Der Regel, warum eine Idee keine Innovation wird (c) zhreibt, Mai 2014
Das Schema, warum eine Idee keine Innovation wird (c) zhreibt, Mai 2014

Einen guten Hinweis gab uns der Trendfroscher zur Entstehung von Innovationen in den USA und in der restlichen Welt. US-Amerikaner sollen neue Produkte entwickeln, um ein bestehendes Problem zu lösen. Andere hingegen möchten ein bestehendes Produkt verbessern. Merken Sie den Unterschied? Das war mein „Ja, klar!“-Erlebnis Nummer Eins. Davon gab es am Abend genug:

1) Warum kam ich nie auf die Idee, den Kofferraum eines Autos als mobiles Brief- und Paketfach zu nutzen? So könnte ich verhindern, mich beim Nachbarn oder auf der Arbeit für jede weitere Zalando-Online-Bestellung zu schämen. Ihr die Konsumgesellschaft Die belgische Beratungsfirma „Cardrops“ war schlauer. Sie liefern die Pakete in Ihr Auto, während Sie arbeiten, Sport machen oder einen Termin haben.

Prinzip, wie Cardrops funktioniert, (c) Facebook-Seite der Firma
Prinzip, wie Cardrops funktioniert (c) Facebook-Seite der Firma

2) Mein Traum – eine Art Weiterentwicklung von Foursquare (dem Ortungsdienst) – wird durch Estimote Beacons wahr.

Beacons (c) Estimote.com
Beacons (c) Estimote.com

Sie sind kleine Sensoren, die überall platziert werden können. Sobald ein Smartphone in der Nähe ist, bekommt es ein Radio-Signal. Vor einem Geschäft könnten sie über aktuelle Sales-Angebote, vor einem Museum zur laufenden Ausstellung informieren.
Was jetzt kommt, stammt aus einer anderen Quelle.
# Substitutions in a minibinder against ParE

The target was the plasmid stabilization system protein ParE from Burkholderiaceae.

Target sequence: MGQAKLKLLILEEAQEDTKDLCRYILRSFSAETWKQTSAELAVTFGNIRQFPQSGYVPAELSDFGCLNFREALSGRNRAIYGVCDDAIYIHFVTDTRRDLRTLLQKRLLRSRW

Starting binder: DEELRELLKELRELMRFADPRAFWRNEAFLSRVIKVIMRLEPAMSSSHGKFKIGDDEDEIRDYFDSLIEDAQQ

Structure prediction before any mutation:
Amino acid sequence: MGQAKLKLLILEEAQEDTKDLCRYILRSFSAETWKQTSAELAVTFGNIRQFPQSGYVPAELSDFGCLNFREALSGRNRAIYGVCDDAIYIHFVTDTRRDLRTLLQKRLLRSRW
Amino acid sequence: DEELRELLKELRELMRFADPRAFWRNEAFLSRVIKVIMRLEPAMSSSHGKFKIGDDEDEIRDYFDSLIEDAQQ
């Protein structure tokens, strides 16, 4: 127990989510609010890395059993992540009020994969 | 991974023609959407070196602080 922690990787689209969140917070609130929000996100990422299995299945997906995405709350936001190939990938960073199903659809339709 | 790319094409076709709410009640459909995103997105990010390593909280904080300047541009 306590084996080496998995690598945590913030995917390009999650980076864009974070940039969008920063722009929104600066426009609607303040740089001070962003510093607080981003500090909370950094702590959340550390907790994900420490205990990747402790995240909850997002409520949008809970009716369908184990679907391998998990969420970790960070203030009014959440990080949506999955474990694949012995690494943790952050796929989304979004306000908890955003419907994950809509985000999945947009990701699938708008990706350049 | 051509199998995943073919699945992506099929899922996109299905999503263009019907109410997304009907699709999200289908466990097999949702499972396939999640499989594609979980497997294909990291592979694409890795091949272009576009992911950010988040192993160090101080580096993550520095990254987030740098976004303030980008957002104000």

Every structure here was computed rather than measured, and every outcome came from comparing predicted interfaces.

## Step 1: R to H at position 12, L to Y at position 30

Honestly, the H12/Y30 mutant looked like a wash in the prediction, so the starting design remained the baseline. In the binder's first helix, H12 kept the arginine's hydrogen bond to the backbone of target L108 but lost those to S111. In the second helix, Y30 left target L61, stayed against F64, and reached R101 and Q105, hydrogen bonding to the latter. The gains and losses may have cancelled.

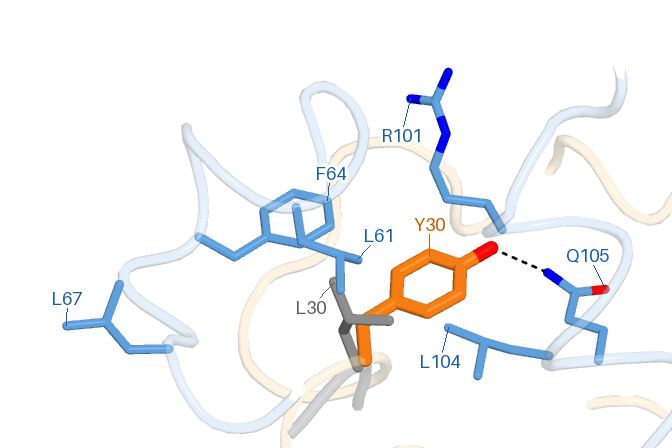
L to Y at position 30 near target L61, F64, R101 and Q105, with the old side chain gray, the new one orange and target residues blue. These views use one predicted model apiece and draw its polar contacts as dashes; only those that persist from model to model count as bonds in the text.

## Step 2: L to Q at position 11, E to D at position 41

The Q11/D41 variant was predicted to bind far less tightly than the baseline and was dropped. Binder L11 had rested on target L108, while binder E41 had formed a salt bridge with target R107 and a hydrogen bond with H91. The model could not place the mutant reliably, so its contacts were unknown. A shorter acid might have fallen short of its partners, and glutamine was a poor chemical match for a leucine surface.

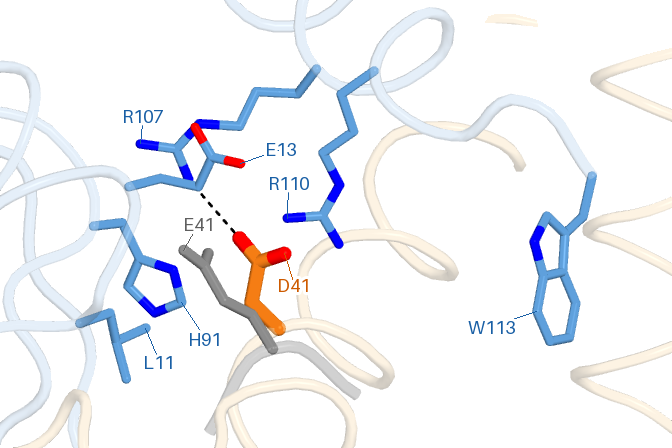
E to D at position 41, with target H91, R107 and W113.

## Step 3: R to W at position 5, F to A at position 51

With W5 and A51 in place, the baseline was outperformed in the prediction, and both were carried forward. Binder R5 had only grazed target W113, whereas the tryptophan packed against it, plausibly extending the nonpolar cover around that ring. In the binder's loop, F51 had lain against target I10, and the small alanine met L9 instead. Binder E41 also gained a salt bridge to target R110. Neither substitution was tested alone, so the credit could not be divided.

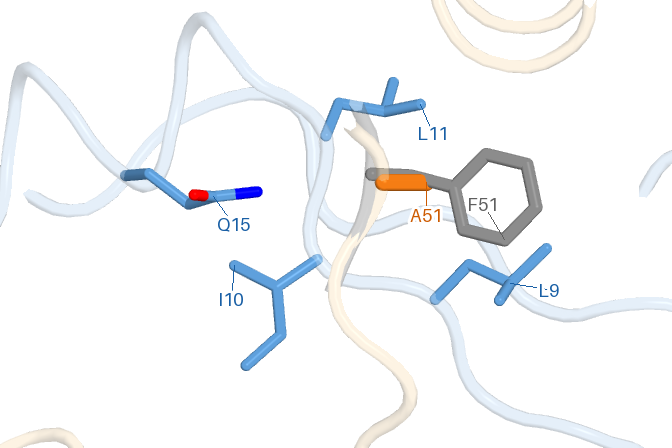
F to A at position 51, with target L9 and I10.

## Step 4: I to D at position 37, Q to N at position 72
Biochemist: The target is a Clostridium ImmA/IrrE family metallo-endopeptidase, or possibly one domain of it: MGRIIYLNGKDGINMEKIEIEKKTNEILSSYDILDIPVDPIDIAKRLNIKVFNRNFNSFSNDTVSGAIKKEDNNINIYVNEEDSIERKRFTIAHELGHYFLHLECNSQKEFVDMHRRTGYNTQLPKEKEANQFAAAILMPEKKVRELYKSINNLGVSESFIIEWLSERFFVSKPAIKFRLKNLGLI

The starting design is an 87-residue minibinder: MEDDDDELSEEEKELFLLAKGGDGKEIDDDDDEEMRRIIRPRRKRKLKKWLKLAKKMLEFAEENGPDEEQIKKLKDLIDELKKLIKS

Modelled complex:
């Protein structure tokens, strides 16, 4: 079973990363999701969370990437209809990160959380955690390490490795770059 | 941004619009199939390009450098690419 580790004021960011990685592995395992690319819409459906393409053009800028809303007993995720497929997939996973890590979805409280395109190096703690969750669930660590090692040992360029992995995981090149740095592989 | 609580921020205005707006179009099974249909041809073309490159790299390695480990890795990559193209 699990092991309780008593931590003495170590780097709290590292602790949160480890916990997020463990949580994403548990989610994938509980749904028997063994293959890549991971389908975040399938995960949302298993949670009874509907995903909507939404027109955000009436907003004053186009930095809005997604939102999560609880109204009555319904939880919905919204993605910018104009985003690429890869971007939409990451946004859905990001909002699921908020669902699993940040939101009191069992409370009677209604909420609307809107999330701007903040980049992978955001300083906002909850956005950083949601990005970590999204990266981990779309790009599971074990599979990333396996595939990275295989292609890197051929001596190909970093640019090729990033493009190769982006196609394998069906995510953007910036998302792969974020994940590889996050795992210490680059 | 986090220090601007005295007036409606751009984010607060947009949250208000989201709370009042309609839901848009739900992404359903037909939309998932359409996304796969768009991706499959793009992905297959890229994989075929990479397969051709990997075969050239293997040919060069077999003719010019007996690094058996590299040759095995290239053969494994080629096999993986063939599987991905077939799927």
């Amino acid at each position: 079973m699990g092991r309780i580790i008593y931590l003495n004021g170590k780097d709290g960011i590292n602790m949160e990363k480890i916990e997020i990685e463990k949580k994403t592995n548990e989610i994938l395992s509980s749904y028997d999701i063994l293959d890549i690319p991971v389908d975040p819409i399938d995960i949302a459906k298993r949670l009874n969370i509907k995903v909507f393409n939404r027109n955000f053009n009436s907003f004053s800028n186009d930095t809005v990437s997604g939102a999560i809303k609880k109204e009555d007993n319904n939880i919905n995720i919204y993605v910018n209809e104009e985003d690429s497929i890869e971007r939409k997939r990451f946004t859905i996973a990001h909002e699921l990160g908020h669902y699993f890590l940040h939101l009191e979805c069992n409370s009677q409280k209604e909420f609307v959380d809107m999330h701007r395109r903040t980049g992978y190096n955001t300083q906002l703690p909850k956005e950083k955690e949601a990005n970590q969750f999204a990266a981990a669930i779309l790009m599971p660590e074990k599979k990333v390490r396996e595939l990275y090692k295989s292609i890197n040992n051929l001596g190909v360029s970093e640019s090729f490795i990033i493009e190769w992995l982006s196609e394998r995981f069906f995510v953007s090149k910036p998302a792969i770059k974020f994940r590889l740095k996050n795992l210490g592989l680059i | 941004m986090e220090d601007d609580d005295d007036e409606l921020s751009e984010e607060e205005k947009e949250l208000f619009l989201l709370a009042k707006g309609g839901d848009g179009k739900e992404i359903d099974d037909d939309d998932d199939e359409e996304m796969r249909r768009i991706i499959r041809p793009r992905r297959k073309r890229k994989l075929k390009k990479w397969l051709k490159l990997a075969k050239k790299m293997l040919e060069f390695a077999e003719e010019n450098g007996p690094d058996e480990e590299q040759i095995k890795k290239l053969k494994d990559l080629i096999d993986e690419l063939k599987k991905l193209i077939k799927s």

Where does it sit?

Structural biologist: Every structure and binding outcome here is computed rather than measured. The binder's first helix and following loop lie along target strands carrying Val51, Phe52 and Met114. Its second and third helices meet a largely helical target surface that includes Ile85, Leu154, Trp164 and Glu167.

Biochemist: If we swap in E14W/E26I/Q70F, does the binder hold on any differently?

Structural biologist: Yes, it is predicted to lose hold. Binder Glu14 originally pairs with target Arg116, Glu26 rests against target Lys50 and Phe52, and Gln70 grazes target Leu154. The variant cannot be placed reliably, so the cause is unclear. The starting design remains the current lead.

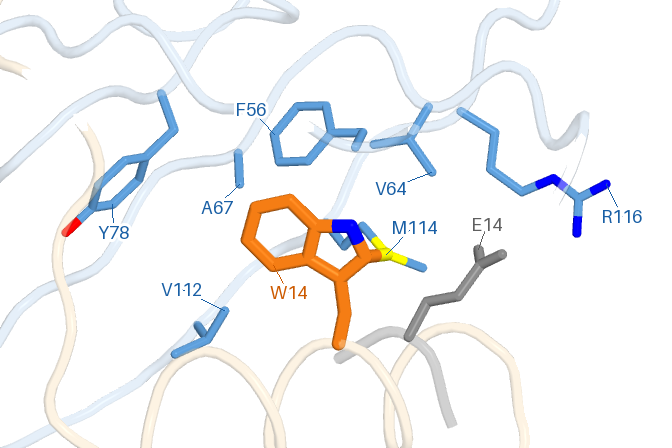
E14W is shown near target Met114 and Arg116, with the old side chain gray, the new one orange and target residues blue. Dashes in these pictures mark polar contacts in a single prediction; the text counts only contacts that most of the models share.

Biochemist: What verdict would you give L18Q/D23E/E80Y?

Im Lokal senden andere Beacons das Menü direkt in Ihr Telefon. Ist es nicht genial? Ariverderci, bakteriengeladene Speisekarten.

3) Vielleicht werden wir in Zukunft auch keine Mobiltelefone brauchen. Wir werden Linsen tragen, die uns ganzeiheitliche Informationen vor die Augen projezieren. Sogar, wie dick eine ideale Gurkenscheibe geschnitten werden sollte. Oder werden es überall Corning geben, das jedes Glas zu Displays umwandelt.

Corning Glass (c) thaisreallpossible.com
Corning Glass (c) thaisreallypossible.com

Später müsste ich mich nicht mehr zwingen, ein schweres Laptop mitzunehmen, denn es würde papierleichte Geräte geben, wie von Plastic Logic (in Deutsch gibt es einen Artikel hier).
(c) Plastic Logic
(c) Plastic Logic

Ach, schön ist die Zukunft. In der Gegenwart möchte ich mich aber bei der AEB für diesen inspirierenden Abend bedanken. Gemeinsam über die Zukunft und deren großartigen (technischen) Möglichkeiten zu philosophieren, verbindet.